Yes, you did, hence my original post here, I need HELP in NOT contacting him cause I know it's all wrong for me. But, as you can tell it's not easy for me either, especially since he responds to me and doesn't blow me off/ignore me and is "respectful" in that way (ie he didn't quite vanish altogether). Just tried to make a quiet exit without any explanation maybe?

get someone to do it for you
Posted by zeoblade
get someone to do it for you
what do you mean? we don't have friends in common if that is what you mean.
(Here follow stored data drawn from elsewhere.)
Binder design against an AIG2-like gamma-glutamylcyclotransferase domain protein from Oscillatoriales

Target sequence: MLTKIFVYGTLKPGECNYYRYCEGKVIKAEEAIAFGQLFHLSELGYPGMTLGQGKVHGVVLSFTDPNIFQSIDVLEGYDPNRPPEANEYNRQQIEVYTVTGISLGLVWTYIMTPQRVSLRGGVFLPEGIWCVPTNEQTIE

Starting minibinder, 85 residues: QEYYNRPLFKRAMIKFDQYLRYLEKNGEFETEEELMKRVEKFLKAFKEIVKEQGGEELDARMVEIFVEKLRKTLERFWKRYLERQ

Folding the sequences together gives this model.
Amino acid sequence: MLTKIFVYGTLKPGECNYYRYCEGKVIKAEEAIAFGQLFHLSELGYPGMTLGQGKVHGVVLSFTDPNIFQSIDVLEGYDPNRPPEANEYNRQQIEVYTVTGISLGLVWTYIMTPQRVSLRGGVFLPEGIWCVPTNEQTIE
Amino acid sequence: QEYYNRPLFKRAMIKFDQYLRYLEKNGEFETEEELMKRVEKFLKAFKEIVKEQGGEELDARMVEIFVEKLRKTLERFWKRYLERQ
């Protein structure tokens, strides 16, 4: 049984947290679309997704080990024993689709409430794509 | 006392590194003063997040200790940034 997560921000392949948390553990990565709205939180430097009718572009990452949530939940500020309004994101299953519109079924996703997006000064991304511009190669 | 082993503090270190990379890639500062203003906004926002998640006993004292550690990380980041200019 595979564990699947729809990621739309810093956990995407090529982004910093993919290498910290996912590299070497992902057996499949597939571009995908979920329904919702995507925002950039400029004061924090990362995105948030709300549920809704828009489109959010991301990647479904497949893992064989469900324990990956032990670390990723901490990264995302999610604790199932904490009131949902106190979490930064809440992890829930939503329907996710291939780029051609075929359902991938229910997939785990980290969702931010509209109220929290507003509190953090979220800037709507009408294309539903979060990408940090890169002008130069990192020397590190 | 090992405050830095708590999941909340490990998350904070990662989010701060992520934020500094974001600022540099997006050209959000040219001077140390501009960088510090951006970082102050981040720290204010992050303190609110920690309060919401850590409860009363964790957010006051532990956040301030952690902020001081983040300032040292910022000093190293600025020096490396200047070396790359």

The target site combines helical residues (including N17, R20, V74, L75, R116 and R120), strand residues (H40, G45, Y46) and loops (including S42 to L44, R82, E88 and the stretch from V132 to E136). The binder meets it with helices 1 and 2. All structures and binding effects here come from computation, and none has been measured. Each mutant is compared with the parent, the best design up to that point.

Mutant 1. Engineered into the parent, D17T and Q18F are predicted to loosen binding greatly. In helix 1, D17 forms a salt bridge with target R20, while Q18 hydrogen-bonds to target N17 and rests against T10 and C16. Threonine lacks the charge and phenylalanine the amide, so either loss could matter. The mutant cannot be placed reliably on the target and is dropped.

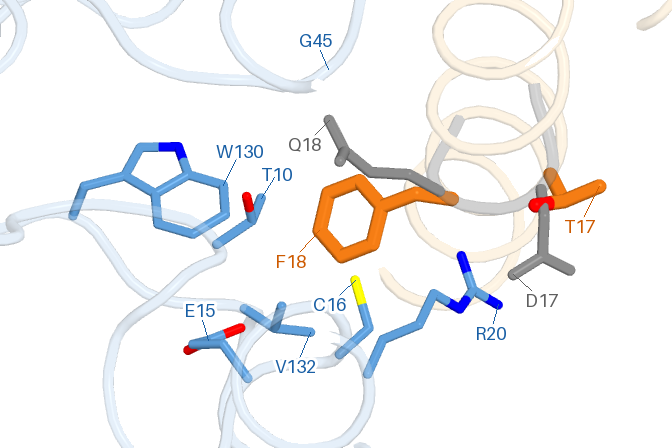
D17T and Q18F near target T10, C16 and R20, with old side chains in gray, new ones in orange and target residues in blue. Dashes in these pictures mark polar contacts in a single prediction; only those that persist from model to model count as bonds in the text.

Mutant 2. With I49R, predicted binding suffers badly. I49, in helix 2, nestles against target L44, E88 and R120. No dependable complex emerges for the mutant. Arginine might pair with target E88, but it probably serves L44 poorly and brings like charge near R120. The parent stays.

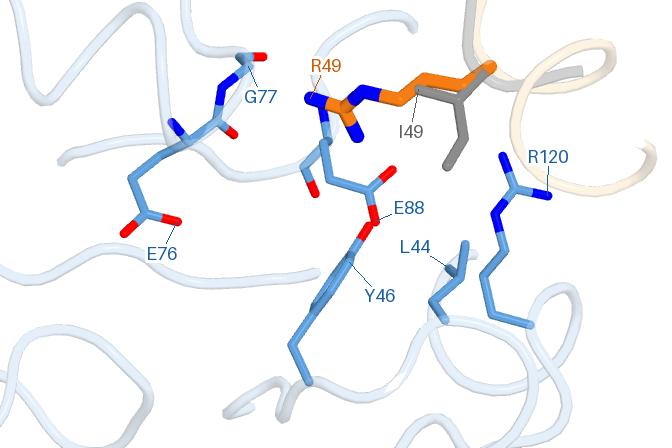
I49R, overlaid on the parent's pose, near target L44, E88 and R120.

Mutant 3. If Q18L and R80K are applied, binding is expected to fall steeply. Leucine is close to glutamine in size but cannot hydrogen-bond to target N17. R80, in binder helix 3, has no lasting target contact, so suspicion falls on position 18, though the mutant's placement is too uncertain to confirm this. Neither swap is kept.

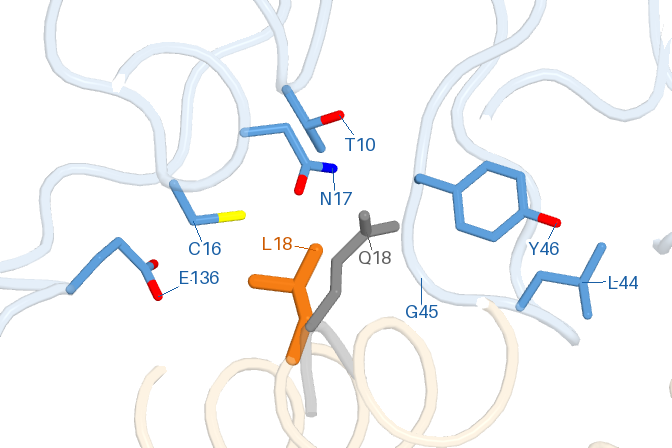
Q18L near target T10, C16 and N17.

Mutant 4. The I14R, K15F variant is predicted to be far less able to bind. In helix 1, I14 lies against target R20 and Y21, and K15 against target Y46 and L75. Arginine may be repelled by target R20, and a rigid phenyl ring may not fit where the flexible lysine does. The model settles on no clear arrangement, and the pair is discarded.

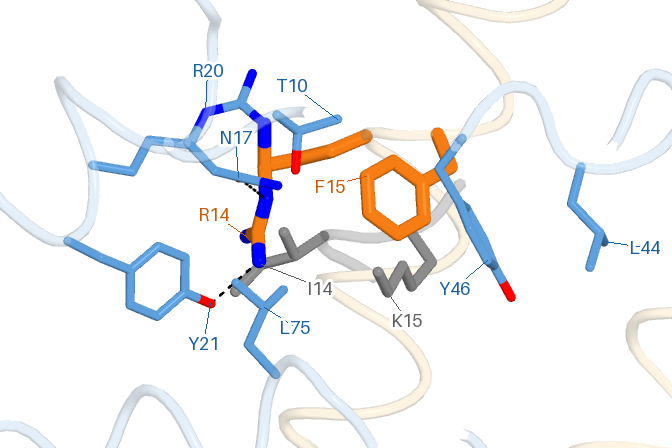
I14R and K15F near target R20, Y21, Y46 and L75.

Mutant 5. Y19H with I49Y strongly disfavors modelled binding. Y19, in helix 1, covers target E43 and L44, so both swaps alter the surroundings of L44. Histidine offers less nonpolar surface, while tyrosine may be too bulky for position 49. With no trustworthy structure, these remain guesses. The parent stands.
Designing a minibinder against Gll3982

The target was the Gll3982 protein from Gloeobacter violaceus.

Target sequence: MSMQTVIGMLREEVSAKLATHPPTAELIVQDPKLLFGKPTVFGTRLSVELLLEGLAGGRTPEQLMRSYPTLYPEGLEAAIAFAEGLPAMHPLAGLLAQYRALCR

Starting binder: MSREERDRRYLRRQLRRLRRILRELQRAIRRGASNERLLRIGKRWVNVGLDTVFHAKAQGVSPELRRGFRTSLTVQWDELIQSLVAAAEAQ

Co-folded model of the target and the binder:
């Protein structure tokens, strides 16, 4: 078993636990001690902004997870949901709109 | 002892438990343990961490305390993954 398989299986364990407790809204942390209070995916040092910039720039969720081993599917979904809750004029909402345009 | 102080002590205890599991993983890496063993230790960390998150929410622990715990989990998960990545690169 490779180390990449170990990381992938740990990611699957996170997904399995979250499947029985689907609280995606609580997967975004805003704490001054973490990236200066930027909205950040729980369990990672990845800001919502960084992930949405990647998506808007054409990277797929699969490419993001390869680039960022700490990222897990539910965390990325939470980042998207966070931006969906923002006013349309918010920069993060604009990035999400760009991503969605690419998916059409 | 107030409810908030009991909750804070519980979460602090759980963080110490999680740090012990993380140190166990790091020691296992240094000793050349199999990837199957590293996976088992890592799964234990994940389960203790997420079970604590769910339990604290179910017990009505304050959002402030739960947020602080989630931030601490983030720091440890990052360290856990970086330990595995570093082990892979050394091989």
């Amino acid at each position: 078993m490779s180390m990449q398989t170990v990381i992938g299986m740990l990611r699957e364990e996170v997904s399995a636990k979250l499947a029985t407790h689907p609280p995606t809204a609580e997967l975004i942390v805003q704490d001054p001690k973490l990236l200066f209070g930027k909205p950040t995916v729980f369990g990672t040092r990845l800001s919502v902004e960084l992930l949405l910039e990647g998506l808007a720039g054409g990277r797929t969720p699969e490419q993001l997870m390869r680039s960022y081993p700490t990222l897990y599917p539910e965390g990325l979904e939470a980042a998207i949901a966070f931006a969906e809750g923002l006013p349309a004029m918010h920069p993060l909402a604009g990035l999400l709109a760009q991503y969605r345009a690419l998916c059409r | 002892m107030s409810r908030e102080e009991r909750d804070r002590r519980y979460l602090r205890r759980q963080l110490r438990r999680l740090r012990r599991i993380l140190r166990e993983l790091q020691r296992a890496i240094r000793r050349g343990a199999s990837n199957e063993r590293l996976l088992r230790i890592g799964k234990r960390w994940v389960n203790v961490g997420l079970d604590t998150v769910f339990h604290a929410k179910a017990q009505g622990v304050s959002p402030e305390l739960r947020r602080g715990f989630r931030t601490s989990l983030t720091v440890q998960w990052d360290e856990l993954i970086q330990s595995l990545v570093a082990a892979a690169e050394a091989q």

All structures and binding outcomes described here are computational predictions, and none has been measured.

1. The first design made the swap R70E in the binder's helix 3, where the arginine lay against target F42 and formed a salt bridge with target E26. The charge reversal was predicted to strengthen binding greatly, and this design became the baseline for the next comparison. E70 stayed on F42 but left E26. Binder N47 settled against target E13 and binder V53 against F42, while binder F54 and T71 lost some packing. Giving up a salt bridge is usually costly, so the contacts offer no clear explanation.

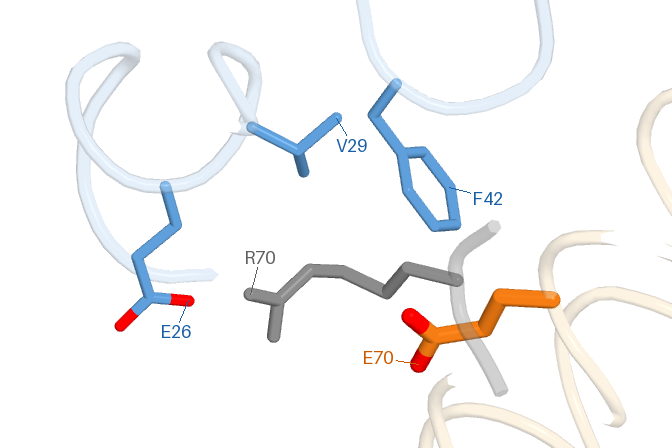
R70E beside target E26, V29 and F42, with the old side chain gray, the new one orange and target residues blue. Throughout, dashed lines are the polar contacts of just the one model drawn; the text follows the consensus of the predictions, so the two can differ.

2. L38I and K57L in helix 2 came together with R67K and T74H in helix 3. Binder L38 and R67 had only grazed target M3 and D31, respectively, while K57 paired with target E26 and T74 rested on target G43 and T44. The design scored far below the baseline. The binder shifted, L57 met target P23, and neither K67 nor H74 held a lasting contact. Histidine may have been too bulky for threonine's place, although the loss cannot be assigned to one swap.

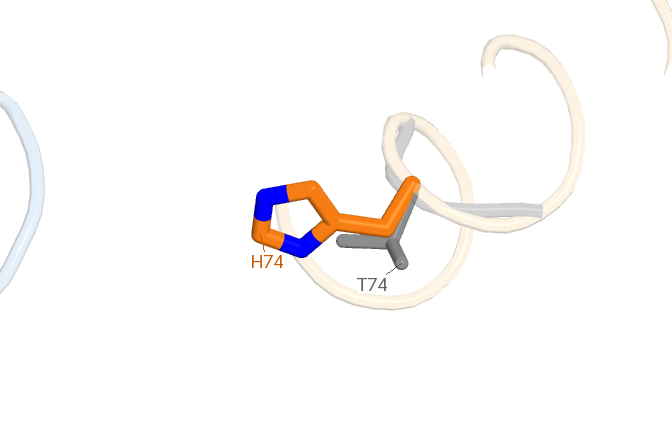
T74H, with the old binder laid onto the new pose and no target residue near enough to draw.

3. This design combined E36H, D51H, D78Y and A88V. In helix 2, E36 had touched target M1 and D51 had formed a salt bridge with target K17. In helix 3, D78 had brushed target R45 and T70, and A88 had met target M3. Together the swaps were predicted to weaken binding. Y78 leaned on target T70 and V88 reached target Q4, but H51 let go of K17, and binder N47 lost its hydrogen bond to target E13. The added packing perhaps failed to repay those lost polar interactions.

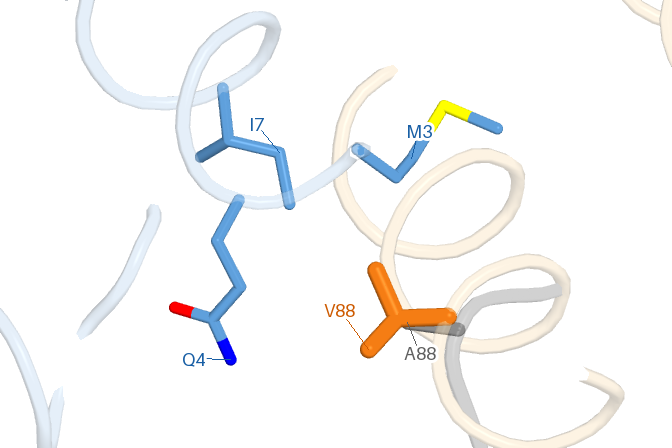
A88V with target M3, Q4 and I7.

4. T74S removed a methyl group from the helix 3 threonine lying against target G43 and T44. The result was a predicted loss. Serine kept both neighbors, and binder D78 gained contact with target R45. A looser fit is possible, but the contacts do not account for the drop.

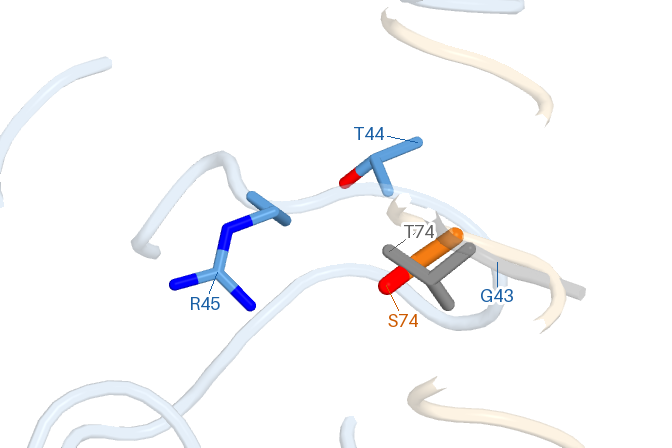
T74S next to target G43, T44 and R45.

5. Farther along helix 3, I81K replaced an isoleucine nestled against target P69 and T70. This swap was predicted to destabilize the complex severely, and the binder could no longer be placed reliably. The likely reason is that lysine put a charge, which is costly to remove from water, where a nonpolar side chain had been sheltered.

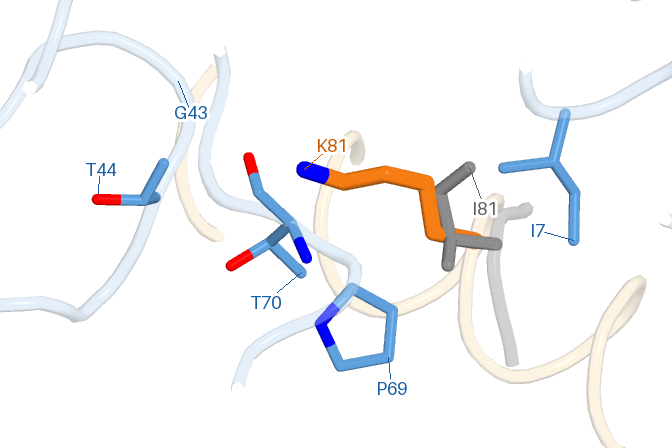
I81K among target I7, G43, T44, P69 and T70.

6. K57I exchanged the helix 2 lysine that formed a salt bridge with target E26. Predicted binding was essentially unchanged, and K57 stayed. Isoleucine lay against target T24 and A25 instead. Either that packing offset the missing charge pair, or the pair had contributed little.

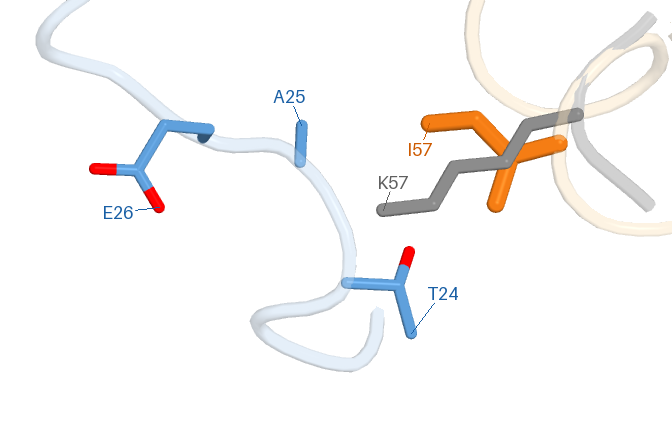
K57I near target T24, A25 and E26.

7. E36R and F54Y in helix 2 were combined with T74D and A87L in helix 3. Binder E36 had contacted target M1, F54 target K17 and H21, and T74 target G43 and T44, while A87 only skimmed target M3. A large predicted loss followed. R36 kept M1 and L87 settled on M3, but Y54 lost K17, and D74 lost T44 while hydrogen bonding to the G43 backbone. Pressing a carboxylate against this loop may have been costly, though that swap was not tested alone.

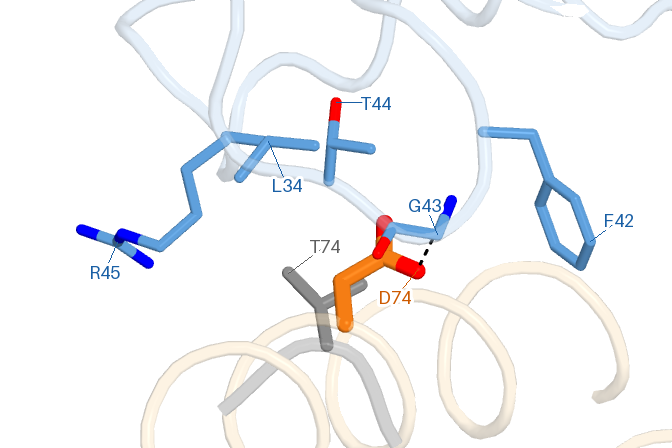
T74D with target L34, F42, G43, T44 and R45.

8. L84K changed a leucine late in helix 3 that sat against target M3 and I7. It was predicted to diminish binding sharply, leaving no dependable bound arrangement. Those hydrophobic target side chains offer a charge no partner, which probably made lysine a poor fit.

get your friend to go through your things and remove him so you cannot contact him and he cannot contact you - simple
Posted by zeoblade
get your friend to go through your things and remove him so you cannot contact him and he cannot contact you - simple
what things?

your phone, your email, everything that has his contact details. erase them. if you cant do it, why dont you get your friend to do it for you? then you have no way to contact him
Posted by zeoblade
your phone, your email, everything that has his contact details. erase them. if you cant do it, why dont you get your friend to do it for you? then you have no way to contact him
what if i have them memorized in my head, can't erase that haha.

you can, learn someone else's contact details. learn 10 people's contact details. read a textbook
you need to make the decision to help yourself. then ask for help from others
you need to make the decision to help yourself. then ask for help from others
Posted by zeoblade
you can, learn someone else's contact details. learn 10 people's contact details. read a textbook
you need to make the decision to help yourself. then ask for help from others
okay, i'm LOL at myself right now, so I guess I'm lightening up a bit which I know helps me let go...
Posted by starlover
You may wish to do a cutting of the ties....it helps to release all the "dross" around a relationship you need to let go of
But I ended up contacting him because I couldn't let it go without answers of what happened, the thing is that it was my fault, I never actually asked him directly/straight up what changed/what he was thinking about "us". I used many indirect methods, I realize that now. So, I'm very happy I sent him an email, asked what's up, 2 days later he sent me a very sweet message actually. He has no time to date or for a relationship, and it wasn't a surprise, I already knew he was limited. It was me though, so now I can let go a bit, move on with my life, but stay in touch if I want to without feeling silly. It's good )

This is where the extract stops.